The typical question to ask a poker player is ‘who is your favourite pro’ or ‘who’s style influenced you the most?’ In Wesley’s case, the answer is a little longer than expected: “When I was 16 years old I was very bad at poker. I got weekly e-mails from Full Tilt Poker with pro tips but mostly discarded them,” he recalls. “Then I got an e-mail from my favourite pro, Phil Ivey. For some background - I have probably watched that Phil Ivey vs Paul Jackson bluff on YouTube 500 times. I have literally sat up at night before, with nothing to do, just replaying that bluff over and over again, and trying to see what Ivey saw.”
He pauses, then clarifies: “… obviously I don’t do that anymore. Anyway, the article was decent, but he made one really, really good point: a good exercise would be to jump into a low stakes game, a game where you can lose a few buy-ins and it’s meaningless to your bankroll, and literally try to win every pot. At first I thought it was the dumbest thing I ever heard, but he was right. If people learned poker in this way, then they subconsciously store in their memory all the situations where they made a reckless bluff and it worked and all the times it didn’t versus different types of players. There really aren’t too many books you can pick up that can teach you to play like Phil Ivey.”

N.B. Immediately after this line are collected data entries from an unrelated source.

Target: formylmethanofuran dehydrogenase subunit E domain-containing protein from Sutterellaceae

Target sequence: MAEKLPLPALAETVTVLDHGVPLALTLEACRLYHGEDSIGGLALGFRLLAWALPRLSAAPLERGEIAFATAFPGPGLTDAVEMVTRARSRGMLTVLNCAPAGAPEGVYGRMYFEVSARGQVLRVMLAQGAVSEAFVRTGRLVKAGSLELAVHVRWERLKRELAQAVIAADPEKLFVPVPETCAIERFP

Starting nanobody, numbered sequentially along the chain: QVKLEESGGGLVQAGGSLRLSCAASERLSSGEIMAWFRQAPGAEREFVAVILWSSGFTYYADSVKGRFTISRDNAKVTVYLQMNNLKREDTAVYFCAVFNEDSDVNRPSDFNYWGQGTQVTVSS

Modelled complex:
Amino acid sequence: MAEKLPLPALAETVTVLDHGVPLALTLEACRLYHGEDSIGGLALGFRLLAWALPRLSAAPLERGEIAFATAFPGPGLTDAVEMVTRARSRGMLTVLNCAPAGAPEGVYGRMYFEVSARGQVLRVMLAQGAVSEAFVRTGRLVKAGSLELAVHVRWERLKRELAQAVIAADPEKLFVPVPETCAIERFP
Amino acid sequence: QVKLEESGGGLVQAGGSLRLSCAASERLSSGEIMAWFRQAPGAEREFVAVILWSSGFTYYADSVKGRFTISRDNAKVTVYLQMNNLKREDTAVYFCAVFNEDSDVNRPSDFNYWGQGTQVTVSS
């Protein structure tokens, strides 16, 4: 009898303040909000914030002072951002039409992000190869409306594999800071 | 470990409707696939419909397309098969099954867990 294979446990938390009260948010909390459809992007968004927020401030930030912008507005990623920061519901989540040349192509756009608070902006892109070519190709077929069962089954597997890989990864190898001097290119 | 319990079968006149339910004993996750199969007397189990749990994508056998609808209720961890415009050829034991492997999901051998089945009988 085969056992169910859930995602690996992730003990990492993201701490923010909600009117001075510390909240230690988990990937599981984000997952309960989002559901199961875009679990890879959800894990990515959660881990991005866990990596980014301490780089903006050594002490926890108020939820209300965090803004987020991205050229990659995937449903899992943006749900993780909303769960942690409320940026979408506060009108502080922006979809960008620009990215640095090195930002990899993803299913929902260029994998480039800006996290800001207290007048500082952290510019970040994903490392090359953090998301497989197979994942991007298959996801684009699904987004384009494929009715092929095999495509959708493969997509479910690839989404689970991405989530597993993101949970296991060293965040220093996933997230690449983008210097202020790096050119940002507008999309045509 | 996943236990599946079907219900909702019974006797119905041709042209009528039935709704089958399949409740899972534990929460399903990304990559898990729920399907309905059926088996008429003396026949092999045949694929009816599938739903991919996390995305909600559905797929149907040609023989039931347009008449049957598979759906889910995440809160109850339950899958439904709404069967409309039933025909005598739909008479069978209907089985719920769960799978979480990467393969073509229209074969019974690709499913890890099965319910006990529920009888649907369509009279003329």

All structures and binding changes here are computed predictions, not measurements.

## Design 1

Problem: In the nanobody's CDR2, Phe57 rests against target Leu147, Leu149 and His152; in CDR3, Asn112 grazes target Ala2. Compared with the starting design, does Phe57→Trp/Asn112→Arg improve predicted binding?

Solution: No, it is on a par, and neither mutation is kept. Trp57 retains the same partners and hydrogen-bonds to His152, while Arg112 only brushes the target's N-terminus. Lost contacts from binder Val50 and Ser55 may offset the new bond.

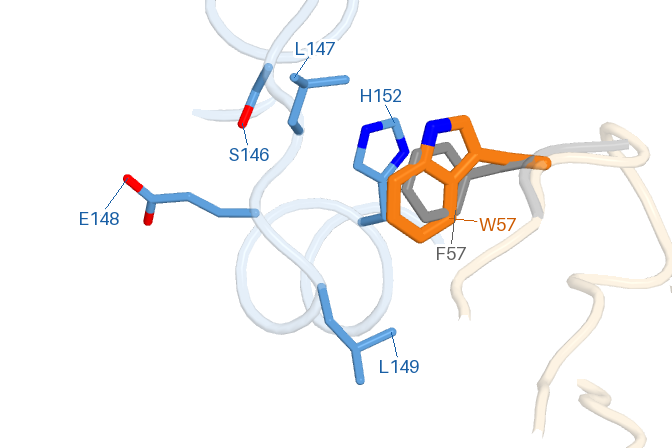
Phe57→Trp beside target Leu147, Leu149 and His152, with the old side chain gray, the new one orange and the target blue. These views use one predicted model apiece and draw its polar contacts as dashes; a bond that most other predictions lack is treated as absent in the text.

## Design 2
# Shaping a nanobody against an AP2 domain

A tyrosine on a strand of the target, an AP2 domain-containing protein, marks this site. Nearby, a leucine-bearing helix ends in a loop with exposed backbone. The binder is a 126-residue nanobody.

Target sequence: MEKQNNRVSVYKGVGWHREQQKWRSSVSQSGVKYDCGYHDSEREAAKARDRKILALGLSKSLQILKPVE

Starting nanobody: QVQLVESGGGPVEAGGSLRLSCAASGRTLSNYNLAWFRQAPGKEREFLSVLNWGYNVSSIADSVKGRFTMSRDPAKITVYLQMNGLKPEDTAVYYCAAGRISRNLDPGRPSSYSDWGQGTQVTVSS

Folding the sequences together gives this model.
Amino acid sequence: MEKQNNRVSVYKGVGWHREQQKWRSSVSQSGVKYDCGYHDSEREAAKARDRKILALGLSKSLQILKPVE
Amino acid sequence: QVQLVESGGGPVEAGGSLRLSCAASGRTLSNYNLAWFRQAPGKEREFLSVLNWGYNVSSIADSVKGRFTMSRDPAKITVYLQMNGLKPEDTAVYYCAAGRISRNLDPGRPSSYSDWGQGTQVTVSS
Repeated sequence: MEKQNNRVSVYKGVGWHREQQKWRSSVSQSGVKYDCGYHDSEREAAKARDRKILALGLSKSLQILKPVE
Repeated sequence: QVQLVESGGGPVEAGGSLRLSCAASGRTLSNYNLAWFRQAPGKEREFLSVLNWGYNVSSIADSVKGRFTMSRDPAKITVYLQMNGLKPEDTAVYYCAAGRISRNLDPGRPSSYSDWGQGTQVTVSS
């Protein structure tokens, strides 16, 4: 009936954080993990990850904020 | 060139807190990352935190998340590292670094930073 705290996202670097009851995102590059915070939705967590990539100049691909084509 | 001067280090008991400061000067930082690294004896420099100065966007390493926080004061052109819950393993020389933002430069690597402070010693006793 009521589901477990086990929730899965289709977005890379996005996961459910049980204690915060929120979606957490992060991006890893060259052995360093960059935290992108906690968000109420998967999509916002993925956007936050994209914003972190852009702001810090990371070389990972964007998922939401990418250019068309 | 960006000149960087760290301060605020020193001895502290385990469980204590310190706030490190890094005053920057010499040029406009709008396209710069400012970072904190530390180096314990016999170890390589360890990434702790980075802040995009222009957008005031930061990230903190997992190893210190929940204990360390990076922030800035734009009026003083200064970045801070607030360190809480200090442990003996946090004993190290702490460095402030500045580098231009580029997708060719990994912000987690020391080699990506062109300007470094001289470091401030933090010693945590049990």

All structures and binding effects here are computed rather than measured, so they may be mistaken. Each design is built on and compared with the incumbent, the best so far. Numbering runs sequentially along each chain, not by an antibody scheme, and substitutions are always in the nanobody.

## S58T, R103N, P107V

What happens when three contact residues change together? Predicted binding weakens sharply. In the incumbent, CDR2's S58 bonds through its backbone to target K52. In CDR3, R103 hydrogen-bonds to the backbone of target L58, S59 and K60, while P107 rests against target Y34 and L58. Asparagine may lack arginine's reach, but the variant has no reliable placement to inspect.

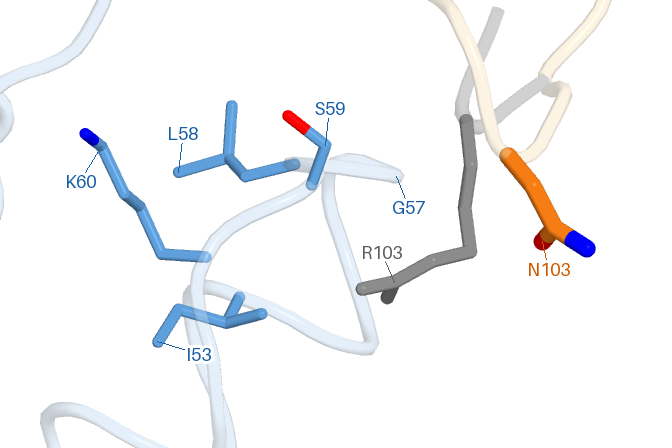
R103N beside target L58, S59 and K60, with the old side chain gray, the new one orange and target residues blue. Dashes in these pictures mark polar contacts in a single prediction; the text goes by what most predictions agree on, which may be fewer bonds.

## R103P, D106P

Young and rich, the world is his oyster. So where does Wesley see himself in the future? “I can’t think of any other job besides poker,” he says. “When I was like 12 I wanted to be a cop but not anymore. I usually set really low standards for myself – I would be happy playing poker somewhere warm. As long as I still continue to have a positive relationship with my family, I would be fine living somewhere like California or something. I just pray that online poker is still viable income in the future.”